Q: What is the core problem that Felix Biotechnology is aiming to solve?
Dr. Paul Turner: The work at Felix derives from my lab’s interest in understanding how bacteria evolve in response to changes in their environment, and in particular, in response to antibiotic drugs. This evolved resistance is a growing threat to our healthcare system and has the potential to cause pandemic-level problems, not just for bacterial infections but for all interventions that require antibiotics (like surgeries, chemotherapies, etc). The WHO estimates that by 2050, 10M people will die per year of drug-resistant bacterial infections. Our current arsenal of antibiotic drugs is not enough to prevent this crisis, and recent efforts to develop new antibiotic drugs have been stymied. We need new tools to treat these deadly infections and prevent the spread of drug-resistant bacteria.
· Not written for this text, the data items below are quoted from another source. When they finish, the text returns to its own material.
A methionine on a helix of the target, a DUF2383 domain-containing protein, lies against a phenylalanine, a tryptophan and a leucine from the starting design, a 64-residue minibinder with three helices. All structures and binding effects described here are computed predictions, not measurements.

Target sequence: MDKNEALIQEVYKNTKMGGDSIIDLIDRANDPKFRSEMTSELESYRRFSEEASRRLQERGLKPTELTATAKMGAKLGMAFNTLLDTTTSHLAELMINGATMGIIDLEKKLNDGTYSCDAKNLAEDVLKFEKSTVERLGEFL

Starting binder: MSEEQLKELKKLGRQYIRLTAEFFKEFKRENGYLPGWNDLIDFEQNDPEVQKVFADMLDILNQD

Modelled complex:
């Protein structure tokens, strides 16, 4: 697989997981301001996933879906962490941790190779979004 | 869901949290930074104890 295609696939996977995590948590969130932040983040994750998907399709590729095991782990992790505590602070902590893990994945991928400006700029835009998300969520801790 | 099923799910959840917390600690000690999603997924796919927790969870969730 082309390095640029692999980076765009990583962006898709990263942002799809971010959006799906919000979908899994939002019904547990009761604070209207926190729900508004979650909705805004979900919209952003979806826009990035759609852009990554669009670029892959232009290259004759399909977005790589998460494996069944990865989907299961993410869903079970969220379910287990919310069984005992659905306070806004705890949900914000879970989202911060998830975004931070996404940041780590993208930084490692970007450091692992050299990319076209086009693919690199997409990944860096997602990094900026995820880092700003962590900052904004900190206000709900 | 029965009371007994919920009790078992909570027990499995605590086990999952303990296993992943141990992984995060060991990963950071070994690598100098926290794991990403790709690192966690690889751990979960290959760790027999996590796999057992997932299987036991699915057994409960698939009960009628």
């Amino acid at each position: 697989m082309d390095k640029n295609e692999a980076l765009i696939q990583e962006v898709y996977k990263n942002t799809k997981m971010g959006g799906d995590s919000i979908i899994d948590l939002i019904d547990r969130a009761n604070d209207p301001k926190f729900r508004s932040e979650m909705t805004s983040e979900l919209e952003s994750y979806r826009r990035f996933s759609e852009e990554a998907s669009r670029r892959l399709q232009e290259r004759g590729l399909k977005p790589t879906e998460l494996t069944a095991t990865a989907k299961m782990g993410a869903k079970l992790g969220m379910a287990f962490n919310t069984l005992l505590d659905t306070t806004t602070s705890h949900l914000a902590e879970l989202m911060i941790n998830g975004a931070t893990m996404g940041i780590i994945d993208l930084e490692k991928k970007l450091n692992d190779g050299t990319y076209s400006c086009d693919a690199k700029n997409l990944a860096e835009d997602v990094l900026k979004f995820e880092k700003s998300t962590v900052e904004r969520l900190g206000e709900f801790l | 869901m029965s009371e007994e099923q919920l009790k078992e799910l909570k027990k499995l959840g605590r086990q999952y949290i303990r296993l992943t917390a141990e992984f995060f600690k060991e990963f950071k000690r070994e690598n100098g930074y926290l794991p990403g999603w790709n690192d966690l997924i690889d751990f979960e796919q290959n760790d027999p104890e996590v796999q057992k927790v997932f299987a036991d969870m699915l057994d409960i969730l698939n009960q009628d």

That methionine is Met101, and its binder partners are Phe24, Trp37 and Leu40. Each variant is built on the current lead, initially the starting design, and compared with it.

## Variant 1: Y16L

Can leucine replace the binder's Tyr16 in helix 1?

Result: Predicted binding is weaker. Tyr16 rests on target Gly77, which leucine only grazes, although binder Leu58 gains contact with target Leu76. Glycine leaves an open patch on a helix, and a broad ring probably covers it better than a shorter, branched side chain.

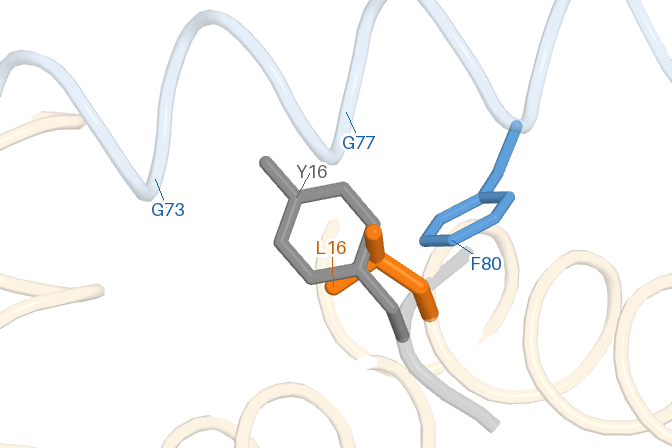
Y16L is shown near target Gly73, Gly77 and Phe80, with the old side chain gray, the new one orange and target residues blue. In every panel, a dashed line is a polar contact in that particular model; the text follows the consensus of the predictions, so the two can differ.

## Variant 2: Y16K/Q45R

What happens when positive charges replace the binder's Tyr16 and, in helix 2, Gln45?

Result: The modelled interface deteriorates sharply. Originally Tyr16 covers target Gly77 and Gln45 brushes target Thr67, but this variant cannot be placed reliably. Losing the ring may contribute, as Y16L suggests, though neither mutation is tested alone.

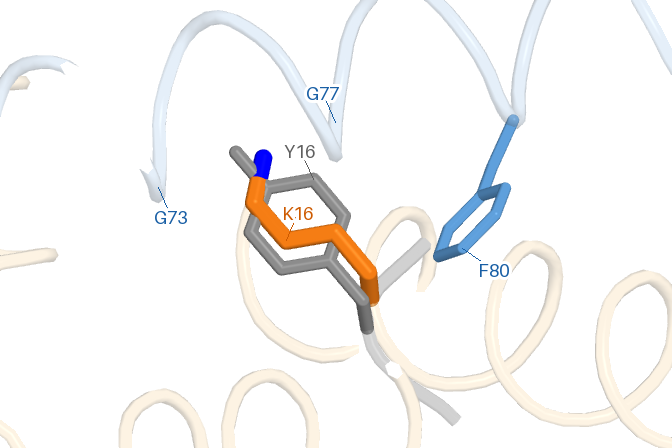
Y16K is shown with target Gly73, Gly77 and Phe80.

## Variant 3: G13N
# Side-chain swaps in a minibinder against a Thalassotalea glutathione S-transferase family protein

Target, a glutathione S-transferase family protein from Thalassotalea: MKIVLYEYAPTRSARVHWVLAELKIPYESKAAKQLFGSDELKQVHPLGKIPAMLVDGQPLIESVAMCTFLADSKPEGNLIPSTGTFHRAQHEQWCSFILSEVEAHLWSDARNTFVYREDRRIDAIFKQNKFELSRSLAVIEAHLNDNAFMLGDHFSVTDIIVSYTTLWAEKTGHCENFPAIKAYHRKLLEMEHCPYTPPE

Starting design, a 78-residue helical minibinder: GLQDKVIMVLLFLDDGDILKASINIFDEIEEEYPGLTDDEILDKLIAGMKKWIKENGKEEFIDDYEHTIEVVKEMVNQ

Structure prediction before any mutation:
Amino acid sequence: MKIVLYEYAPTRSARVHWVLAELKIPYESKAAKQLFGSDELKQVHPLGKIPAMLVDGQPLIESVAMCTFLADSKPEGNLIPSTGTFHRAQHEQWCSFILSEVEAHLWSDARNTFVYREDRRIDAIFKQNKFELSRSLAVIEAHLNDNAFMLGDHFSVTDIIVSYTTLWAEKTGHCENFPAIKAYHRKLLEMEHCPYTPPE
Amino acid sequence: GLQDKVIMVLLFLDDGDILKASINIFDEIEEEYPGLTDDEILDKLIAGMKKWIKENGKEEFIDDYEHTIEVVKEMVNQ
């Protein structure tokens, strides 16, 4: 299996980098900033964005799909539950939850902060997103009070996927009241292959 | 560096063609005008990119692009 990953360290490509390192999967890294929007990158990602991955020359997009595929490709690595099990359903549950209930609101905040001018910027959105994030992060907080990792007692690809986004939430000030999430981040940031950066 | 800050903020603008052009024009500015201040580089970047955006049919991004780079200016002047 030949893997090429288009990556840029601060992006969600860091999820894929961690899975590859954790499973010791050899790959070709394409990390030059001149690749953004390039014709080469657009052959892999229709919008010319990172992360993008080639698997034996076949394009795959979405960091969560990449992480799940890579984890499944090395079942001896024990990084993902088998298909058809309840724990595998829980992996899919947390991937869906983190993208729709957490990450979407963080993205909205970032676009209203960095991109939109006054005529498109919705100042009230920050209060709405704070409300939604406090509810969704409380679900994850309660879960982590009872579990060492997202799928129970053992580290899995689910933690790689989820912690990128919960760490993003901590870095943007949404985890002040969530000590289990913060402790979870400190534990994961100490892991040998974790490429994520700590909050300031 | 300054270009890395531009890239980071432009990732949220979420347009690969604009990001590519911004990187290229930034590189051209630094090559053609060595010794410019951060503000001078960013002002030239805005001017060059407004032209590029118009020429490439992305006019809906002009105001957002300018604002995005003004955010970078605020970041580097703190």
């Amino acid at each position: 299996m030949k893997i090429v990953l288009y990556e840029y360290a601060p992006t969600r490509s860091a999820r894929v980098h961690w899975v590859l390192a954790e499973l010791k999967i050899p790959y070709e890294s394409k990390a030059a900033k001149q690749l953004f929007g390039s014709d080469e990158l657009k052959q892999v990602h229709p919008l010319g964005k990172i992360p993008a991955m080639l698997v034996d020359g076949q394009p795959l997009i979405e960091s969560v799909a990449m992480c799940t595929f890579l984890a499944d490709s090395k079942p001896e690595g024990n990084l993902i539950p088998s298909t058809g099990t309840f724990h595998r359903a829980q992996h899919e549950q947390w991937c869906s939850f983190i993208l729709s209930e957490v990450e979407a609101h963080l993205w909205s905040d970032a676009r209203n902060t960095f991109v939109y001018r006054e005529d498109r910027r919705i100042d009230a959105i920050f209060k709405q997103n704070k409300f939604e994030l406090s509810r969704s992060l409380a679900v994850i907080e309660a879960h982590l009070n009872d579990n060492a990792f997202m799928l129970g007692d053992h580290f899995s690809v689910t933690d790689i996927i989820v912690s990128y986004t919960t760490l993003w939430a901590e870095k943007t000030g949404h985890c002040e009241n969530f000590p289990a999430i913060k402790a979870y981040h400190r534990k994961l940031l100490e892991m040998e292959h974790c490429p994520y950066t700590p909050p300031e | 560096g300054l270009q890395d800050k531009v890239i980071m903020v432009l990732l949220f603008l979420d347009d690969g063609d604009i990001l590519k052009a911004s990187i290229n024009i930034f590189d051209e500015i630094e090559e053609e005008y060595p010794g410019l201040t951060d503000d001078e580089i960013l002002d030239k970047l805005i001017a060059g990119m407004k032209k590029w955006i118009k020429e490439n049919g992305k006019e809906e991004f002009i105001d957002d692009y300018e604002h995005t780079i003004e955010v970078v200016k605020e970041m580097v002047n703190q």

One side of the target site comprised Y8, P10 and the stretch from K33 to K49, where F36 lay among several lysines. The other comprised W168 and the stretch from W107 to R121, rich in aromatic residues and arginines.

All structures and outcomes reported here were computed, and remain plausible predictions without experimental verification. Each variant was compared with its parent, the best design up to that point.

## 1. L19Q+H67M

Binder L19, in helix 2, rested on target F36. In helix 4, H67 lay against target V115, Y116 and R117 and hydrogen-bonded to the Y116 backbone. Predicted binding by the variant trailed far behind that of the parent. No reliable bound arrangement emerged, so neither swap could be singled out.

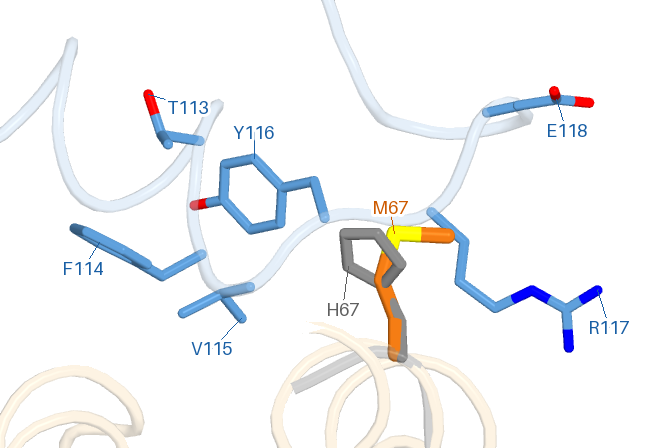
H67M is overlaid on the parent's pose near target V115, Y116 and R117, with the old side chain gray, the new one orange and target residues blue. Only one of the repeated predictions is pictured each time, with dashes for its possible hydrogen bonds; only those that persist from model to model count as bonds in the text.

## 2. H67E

Q: That’s an incredibly important issue! What is Felix’s solution to this problem?
Dr. Robert McBride: While existing antibiotics are small molecule drugs, we are taking a different approach by harnessing the natural enemies of bacteria: bacteriophage, or phage. These are viruses that specifically infect and kill bacteria, and they were discovered before antibiotics and have long been posited to be an alternative way to treat infections. However, given the relative ease of small molecule drugs, research into phage therapy has lagged behind, and it is only now that we have the tools (including tools like CRISPR which allow us to effectively engineer lytic viruses) necessary to truly turn phage into an effective treatment option.
Q: What were the initial insights from the research done at Yale that served as the basis for Felix’s technology?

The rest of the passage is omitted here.